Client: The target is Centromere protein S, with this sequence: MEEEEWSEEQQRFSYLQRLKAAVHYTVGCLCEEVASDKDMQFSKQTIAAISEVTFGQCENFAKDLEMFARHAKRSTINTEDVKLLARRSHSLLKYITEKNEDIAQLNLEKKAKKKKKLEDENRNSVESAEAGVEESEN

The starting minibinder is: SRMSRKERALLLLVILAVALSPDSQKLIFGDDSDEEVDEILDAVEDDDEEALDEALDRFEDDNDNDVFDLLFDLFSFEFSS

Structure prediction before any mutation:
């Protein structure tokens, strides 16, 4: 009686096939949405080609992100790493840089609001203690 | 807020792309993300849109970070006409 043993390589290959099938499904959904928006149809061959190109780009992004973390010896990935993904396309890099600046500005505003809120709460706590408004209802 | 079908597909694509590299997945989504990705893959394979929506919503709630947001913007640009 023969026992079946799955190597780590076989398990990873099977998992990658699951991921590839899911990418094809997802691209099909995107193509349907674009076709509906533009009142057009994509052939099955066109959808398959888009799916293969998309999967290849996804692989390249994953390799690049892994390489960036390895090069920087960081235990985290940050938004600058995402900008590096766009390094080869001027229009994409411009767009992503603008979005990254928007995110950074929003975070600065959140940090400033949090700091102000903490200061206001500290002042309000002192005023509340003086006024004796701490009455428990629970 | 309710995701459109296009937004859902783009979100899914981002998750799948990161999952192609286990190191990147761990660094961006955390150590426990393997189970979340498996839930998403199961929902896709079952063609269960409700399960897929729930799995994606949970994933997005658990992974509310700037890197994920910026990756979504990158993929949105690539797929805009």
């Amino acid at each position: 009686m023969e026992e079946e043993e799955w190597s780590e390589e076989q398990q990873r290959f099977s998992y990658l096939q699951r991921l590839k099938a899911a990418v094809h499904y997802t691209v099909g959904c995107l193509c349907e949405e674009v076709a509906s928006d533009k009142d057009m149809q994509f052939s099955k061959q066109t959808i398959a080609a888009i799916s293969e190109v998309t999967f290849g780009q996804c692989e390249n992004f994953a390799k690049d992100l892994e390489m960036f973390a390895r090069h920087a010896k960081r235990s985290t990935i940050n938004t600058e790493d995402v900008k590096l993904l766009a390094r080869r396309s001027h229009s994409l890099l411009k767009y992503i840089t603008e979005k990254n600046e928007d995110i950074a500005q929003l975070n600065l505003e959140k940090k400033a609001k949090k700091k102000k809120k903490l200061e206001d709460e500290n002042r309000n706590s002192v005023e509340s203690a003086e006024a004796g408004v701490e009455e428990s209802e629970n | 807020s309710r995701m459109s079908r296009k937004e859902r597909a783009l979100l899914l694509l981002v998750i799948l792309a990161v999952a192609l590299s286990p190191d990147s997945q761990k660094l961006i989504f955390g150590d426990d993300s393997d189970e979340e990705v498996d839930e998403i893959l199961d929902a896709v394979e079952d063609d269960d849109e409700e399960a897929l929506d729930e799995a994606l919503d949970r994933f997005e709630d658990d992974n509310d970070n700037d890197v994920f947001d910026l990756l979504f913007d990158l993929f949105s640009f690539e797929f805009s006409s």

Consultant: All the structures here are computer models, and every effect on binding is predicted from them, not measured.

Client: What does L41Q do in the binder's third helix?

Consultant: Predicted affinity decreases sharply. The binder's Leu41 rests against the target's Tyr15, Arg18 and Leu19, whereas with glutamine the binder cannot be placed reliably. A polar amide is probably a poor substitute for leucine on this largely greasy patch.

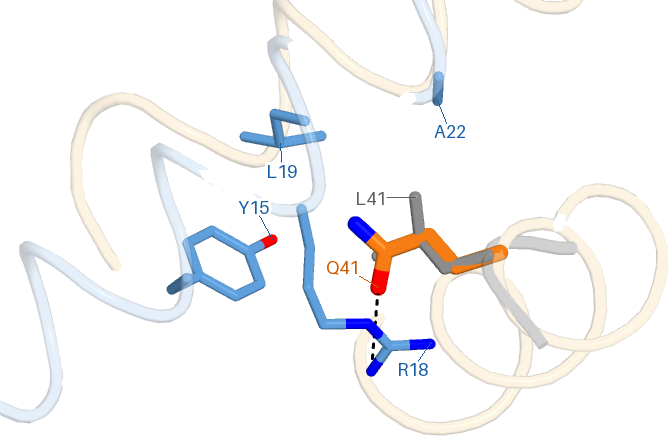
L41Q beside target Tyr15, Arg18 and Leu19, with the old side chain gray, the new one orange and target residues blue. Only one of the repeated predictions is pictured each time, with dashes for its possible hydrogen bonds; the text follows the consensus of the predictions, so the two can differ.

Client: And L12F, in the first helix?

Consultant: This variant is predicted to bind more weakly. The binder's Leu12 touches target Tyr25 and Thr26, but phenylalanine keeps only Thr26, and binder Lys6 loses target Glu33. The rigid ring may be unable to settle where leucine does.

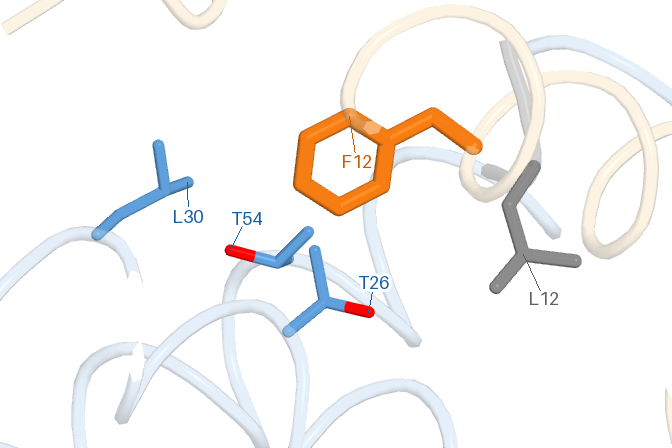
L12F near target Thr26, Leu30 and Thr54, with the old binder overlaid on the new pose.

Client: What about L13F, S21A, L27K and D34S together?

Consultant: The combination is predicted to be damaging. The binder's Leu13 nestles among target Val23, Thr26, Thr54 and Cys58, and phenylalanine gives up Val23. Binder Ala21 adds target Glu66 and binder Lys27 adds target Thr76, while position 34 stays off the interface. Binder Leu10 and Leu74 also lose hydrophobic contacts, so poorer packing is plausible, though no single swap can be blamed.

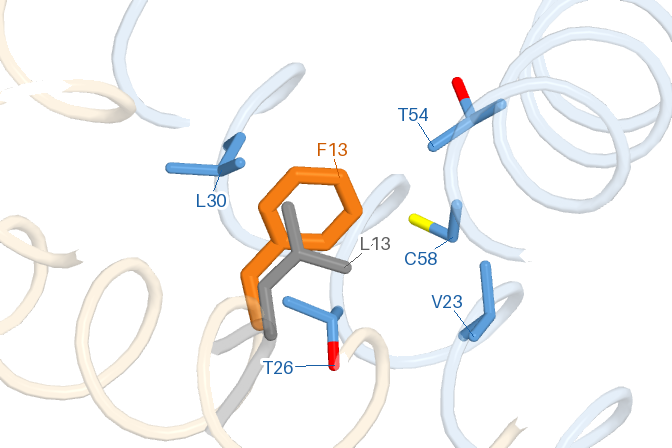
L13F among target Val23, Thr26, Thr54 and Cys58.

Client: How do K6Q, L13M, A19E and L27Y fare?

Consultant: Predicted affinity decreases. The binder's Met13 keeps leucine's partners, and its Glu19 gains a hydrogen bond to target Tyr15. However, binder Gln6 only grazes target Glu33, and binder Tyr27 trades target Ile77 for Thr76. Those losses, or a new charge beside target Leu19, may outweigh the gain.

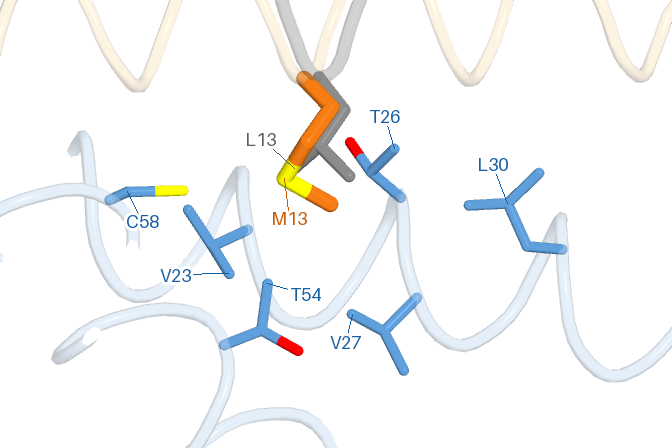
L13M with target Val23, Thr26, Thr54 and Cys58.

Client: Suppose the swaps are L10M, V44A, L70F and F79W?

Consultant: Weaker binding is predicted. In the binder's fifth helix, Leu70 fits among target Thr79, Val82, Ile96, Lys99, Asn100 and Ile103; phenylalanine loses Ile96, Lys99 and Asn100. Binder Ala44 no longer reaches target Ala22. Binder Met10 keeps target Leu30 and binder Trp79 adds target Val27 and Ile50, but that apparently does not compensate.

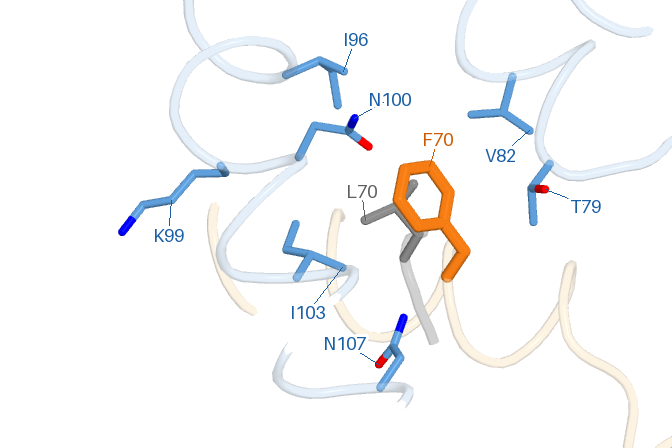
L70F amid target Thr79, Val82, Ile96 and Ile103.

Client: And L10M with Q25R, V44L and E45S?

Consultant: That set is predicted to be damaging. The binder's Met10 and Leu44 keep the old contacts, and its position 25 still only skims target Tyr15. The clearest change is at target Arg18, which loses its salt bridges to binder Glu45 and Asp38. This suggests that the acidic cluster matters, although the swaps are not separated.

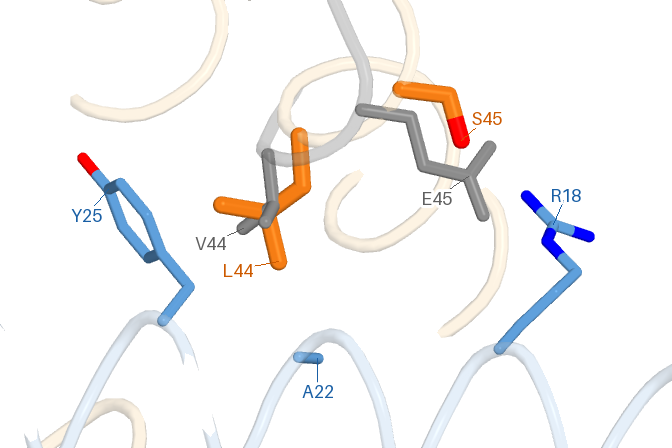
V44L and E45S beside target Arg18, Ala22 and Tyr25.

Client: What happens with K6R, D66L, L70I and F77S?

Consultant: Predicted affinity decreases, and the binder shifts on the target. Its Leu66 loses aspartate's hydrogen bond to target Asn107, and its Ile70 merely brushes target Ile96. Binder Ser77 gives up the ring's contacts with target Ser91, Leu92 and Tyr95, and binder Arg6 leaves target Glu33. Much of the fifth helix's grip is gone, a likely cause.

PROBLEM STATEMENT |
A word-for-word copy of the records above is needed, pictures excluded.

RESPONSE TO THE EXERCISE |
Client: The target is Centromere protein S, with this sequence: MEEEEWSEEQQRFSYLQRLKAAVHYTVGCLCEEVASDKDMQFSKQTIAAISEVTFGQCENFAKDLEMFARHAKRSTINTEDVKLLARRSHSLLKYITEKNEDIAQLNLEKKAKKKKKLEDENRNSVESAEAGVEESEN

The starting minibinder is: SRMSRKERALLLLVILAVALSPDSQKLIFGDDSDEEVDEILDAVEDDDEEALDEALDRFEDDNDNDVFDLLFDLFSFEFSS

Structure prediction before any mutation:
């Protein structure tokens, strides 16, 4: 009686096939949405080609992100790493840089609001203690 | 807020792309993300849109970070006409 043993390589290959099938499904959904928006149809061959190109780009992004973390010896990935993904396309890099600046500005505003809120709460706590408004209802 | 079908597909694509590299997945989504990705893959394979929506919503709630947001913007640009 023969026992079946799955190597780590076989398990990873099977998992990658699951991921590839899911990418094809997802691209099909995107193509349907674009076709509906533009009142057009994509052939099955066109959808398959888009799916293969998309999967290849996804692989390249994953390799690049892994390489960036390895090069920087960081235990985290940050938004600058995402900008590096766009390094080869001027229009994409411009767009992503603008979005990254928007995110950074929003975070600065959140940090400033949090700091102000903490200061206001500290002042309000002192005023509340003086006024004796701490009455428990629970 | 309710995701459109296009937004859902783009979100899914981002998750799948990161999952192609286990190191990147761990660094961006955390150590426990393997189970979340498996839930998403199961929902896709079952063609269960409700399960897929729930799995994606949970994933997005658990992974509310700037890197994920910026990756979504990158993929949105690539797929805009």
């Amino acid at each position: 009686m023969e026992e079946e043993e799955w190597s780590e390589e076989q398990q990873r290959f099977s998992y990658l096939q699951r991921l590839k099938a899911a990418v094809h499904y997802t691209v099909g959904c995107l193509c349907e949405e674009v076709a509906s928006d533009k009142d057009m149809q994509f052939s099955k061959q066109t959808i398959a080609a888009i799916s293969e190109v998309t999967f290849g780009q996804c692989e390249n992004f994953a390799k690049d992100l892994e390489m960036f973390a390895r090069h920087a010896k960081r235990s985290t990935i940050n938004t600058e790493d995402v900008k590096l993904l766009a390094r080869r396309s001027h229009s994409l890099l411009k767009y992503i840089t603008e979005k990254n600046e928007d995110i950074a500005q929003l975070n600065l505003e959140k940090k400033a609001k949090k700091k102000k809120k903490l200061e206001d709460e500290n002042r309000n706590s002192v005023e509340s203690a003086e006024a004796g408004v701490e009455e428990s209802e629970n | 807020s309710r995701m459109s079908r296009k937004e859902r597909a783009l979100l899914l694509l981002v998750i799948l792309a990161v999952a192609l590299s286990p190191d990147s997945q761990k660094l961006i989504f955390g150590d426990d993300s393997d189970e979340e990705v498996d839930e998403i893959l199961d929902a896709v394979e079952d063609d269960d849109e409700e399960a897929l929506d729930e799995a994606l919503d949970r994933f997005e709630d658990d992974n509310d970070n700037d890197v994920f947001d910026l990756l979504f913007d990158l993929f949105s640009f690539e797929f805009s006409s």

Consultant: All the structures here are computer models, and every effect on binding is predicted from them, not measured.

Client: What does L41Q do in the binder's third helix?

Consultant: Predicted affinity decreases sharply. The binder's Leu41 rests against the target's Tyr15, Arg18 and Leu19, whereas with glutamine the binder cannot be placed reliably. A polar amide is probably a poor substitute for leucine on this largely greasy patch.

L41Q beside target Tyr15, Arg18 and Leu19, with the old side chain gray, the new one orange and target residues blue. Only one of the repeated predictions is pictured each time, with dashes for its possible hydrogen bonds; the text follows the consensus of the predictions, so the two can differ.

Client: And L12F, in the first helix?

Consultant: This variant is predicted to bind more weakly. The binder's Leu12 touches target Tyr25 and Thr26, but phenylalanine keeps only Thr26, and binder Lys6 loses target Glu33. The rigid ring may be unable to settle where leucine does.

L12F near target Thr26, Leu30 and Thr54, with the old binder overlaid on the new pose.

Client: What about L13F, S21A, L27K and D34S together?

Consultant: The combination is predicted to be damaging. The binder's Leu13 nestles among target Val23, Thr26, Thr54 and Cys58, and phenylalanine gives up Val23. Binder Ala21 adds target Glu66 and binder Lys27 adds target Thr76, while position 34 stays off the interface. Binder Leu10 and Leu74 also lose hydrophobic contacts, so poorer packing is plausible, though no single swap can be blamed.

L13F among target Val23, Thr26, Thr54 and Cys58.

Client: How do K6Q, L13M, A19E and L27Y fare?

Consultant: Predicted affinity decreases. The binder's Met13 keeps leucine's partners, and its Glu19 gains a hydrogen bond to target Tyr15. However, binder Gln6 only grazes target Glu33, and binder Tyr27 trades target Ile77 for Thr76. Those losses, or a new charge beside target Leu19, may outweigh the gain.

L13M with target Val23, Thr26, Thr54 and Cys58.

Client: Suppose the swaps are L10M, V44A, L70F and F79W?

Consultant: Weaker binding is predicted. In the binder's fifth helix, Leu70 fits among target Thr79, Val82, Ile96, Lys99, Asn100 and Ile103; phenylalanine loses Ile96, Lys99 and Asn100. Binder Ala44 no longer reaches target Ala22. Binder Met10 keeps target Leu30 and binder Trp79 adds target Val27 and Ile50, but that apparently does not compensate.

L70F amid target Thr79, Val82, Ile96 and Ile103.

Client: And L10M with Q25R, V44L and E45S?

Consultant: That set is predicted to be damaging. The binder's Met10 and Leu44 keep the old contacts, and its position 25 still only skims target Tyr15. The clearest change is at target Arg18, which loses its salt bridges to binder Glu45 and Asp38. This suggests that the acidic cluster matters, although the swaps are not separated.

V44L and E45S beside target Arg18, Ala22 and Tyr25.

Client: What happens with K6R, D66L, L70I and F77S?

Consultant: Predicted affinity decreases, and the binder shifts on the target. Its Leu66 loses aspartate's hydrogen bond to target Asn107, and its Ile70 merely brushes target Ile96. Binder Ser77 gives up the ring's contacts with target Ser91, Leu92 and Tyr95, and binder Arg6 leaves target Glu33. Much of the fifth helix's grip is gone, a likely cause.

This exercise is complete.